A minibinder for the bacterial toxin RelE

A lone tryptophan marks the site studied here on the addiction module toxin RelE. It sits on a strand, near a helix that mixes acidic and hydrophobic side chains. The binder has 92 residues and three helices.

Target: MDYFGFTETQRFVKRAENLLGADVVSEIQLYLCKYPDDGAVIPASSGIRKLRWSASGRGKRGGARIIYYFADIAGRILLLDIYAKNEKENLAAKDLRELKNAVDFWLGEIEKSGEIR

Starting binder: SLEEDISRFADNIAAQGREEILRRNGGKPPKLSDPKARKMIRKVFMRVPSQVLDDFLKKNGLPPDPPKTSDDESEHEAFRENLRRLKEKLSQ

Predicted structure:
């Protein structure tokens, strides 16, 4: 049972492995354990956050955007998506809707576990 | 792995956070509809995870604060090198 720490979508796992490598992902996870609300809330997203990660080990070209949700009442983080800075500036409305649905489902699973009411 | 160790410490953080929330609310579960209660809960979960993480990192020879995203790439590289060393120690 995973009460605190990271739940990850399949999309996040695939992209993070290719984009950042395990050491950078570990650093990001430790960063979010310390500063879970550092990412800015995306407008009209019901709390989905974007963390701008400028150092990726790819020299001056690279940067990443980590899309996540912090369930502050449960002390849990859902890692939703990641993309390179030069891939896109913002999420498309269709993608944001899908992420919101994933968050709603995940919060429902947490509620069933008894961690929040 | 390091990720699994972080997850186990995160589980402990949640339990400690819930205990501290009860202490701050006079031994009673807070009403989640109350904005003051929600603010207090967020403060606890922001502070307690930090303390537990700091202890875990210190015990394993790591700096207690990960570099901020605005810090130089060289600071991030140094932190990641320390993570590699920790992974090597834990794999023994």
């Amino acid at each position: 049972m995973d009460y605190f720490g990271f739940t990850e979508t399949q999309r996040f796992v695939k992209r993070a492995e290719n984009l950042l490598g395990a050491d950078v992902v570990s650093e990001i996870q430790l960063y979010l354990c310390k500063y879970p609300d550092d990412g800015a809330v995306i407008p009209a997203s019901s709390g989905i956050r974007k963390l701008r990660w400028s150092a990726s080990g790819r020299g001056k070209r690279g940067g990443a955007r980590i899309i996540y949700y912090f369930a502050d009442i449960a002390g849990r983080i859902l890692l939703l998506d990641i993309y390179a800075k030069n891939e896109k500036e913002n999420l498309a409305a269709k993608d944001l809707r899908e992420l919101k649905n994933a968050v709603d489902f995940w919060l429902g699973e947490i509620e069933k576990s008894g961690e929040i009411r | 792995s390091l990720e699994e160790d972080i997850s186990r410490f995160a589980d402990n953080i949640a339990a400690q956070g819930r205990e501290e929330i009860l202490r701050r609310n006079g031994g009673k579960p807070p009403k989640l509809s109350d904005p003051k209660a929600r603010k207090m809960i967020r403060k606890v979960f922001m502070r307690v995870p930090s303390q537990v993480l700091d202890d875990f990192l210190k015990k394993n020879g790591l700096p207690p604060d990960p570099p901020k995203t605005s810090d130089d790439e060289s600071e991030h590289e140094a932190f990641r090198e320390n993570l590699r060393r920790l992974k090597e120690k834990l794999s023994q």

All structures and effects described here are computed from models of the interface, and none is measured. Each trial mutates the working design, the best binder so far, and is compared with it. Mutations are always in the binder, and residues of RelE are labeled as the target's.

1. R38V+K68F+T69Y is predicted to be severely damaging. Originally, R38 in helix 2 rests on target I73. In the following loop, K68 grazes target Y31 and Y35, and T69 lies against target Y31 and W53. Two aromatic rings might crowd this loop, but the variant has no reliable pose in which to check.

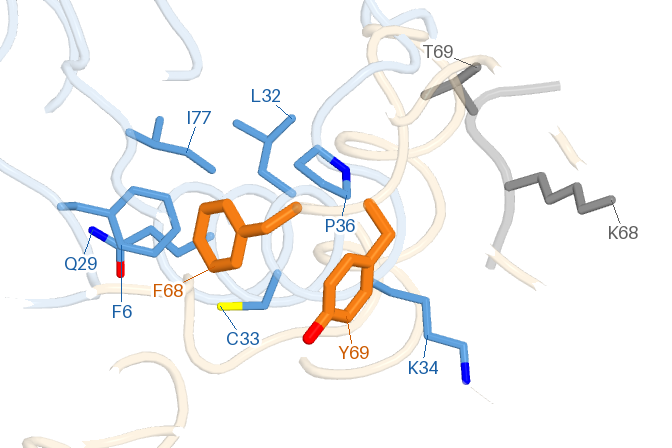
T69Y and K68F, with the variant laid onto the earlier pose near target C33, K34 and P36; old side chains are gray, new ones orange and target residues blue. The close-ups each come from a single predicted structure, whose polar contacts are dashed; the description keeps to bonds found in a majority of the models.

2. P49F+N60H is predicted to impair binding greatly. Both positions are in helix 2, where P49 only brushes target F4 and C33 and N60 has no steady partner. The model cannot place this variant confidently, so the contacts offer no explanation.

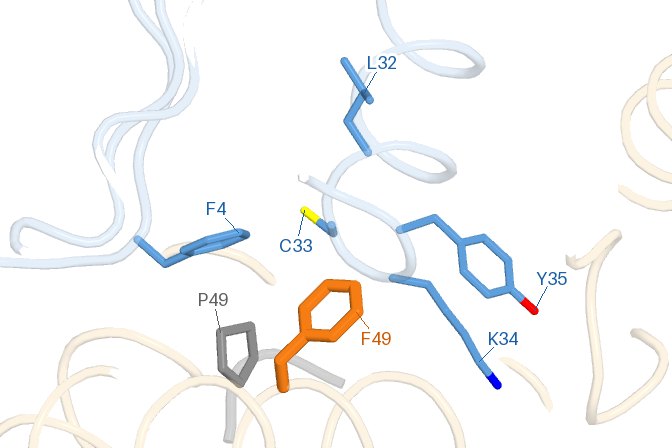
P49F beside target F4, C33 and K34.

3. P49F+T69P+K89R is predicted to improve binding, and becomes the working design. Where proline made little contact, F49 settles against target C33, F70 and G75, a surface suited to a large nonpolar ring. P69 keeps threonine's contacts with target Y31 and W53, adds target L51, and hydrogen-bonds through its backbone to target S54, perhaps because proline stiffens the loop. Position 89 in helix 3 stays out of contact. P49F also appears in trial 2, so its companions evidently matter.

THE TASK:
Give an exact copy of the listing, without its pictures.

ANSWER BELOW:
A minibinder for the bacterial toxin RelE

A lone tryptophan marks the site studied here on the addiction module toxin RelE. It sits on a strand, near a helix that mixes acidic and hydrophobic side chains. The binder has 92 residues and three helices.

Target: MDYFGFTETQRFVKRAENLLGADVVSEIQLYLCKYPDDGAVIPASSGIRKLRWSASGRGKRGGARIIYYFADIAGRILLLDIYAKNEKENLAAKDLRELKNAVDFWLGEIEKSGEIR

Starting binder: SLEEDISRFADNIAAQGREEILRRNGGKPPKLSDPKARKMIRKVFMRVPSQVLDDFLKKNGLPPDPPKTSDDESEHEAFRENLRRLKEKLSQ

Predicted structure:
């Protein structure tokens, strides 16, 4: 049972492995354990956050955007998506809707576990 | 792995956070509809995870604060090198 720490979508796992490598992902996870609300809330997203990660080990070209949700009442983080800075500036409305649905489902699973009411 | 160790410490953080929330609310579960209660809960979960993480990192020879995203790439590289060393120690 995973009460605190990271739940990850399949999309996040695939992209993070290719984009950042395990050491950078570990650093990001430790960063979010310390500063879970550092990412800015995306407008009209019901709390989905974007963390701008400028150092990726790819020299001056690279940067990443980590899309996540912090369930502050449960002390849990859902890692939703990641993309390179030069891939896109913002999420498309269709993608944001899908992420919101994933968050709603995940919060429902947490509620069933008894961690929040 | 390091990720699994972080997850186990995160589980402990949640339990400690819930205990501290009860202490701050006079031994009673807070009403989640109350904005003051929600603010207090967020403060606890922001502070307690930090303390537990700091202890875990210190015990394993790591700096207690990960570099901020605005810090130089060289600071991030140094932190990641320390993570590699920790992974090597834990794999023994």
């Amino acid at each position: 049972m995973d009460y605190f720490g990271f739940t990850e979508t399949q999309r996040f796992v695939k992209r993070a492995e290719n984009l950042l490598g395990a050491d950078v992902v570990s650093e990001i996870q430790l960063y979010l354990c310390k500063y879970p609300d550092d990412g800015a809330v995306i407008p009209a997203s019901s709390g989905i956050r974007k963390l701008r990660w400028s150092a990726s080990g790819r020299g001056k070209r690279g940067g990443a955007r980590i899309i996540y949700y912090f369930a502050d009442i449960a002390g849990r983080i859902l890692l939703l998506d990641i993309y390179a800075k030069n891939e896109k500036e913002n999420l498309a409305a269709k993608d944001l809707r899908e992420l919101k649905n994933a968050v709603d489902f995940w919060l429902g699973e947490i509620e069933k576990s008894g961690e929040i009411r | 792995s390091l990720e699994e160790d972080i997850s186990r410490f995160a589980d402990n953080i949640a339990a400690q956070g819930r205990e501290e929330i009860l202490r701050r609310n006079g031994g009673k579960p807070p009403k989640l509809s109350d904005p003051k209660a929600r603010k207090m809960i967020r403060k606890v979960f922001m502070r307690v995870p930090s303390q537990v993480l700091d202890d875990f990192l210190k015990k394993n020879g790591l700096p207690p604060d990960p570099p901020k995203t605005s810090d130089d790439e060289s600071e991030h590289e140094a932190f990641r090198e320390n993570l590699r060393r920790l992974k090597e120690k834990l794999s023994q």

All structures and effects described here are computed from models of the interface, and none is measured. Each trial mutates the working design, the best binder so far, and is compared with it. Mutations are always in the binder, and residues of RelE are labeled as the target's.

1. R38V+K68F+T69Y is predicted to be severely damaging. Originally, R38 in helix 2 rests on target I73. In the following loop, K68 grazes target Y31 and Y35, and T69 lies against target Y31 and W53. Two aromatic rings might crowd this loop, but the variant has no reliable pose in which to check.

T69Y and K68F, with the variant laid onto the earlier pose near target C33, K34 and P36; old side chains are gray, new ones orange and target residues blue. The close-ups each come from a single predicted structure, whose polar contacts are dashed; the description keeps to bonds found in a majority of the models.

2. P49F+N60H is predicted to impair binding greatly. Both positions are in helix 2, where P49 only brushes target F4 and C33 and N60 has no steady partner. The model cannot place this variant confidently, so the contacts offer no explanation.

P49F beside target F4, C33 and K34.

3. P49F+T69P+K89R is predicted to improve binding, and becomes the working design. Where proline made little contact, F49 settles against target C33, F70 and G75, a surface suited to a large nonpolar ring. P69 keeps threonine's contacts with target Y31 and W53, adds target L51, and hydrogen-bonds through its backbone to target S54, perhaps because proline stiffens the loop. Position 89 in helix 3 stays out of contact. P49F also appears in trial 2, so its companions evidently matter.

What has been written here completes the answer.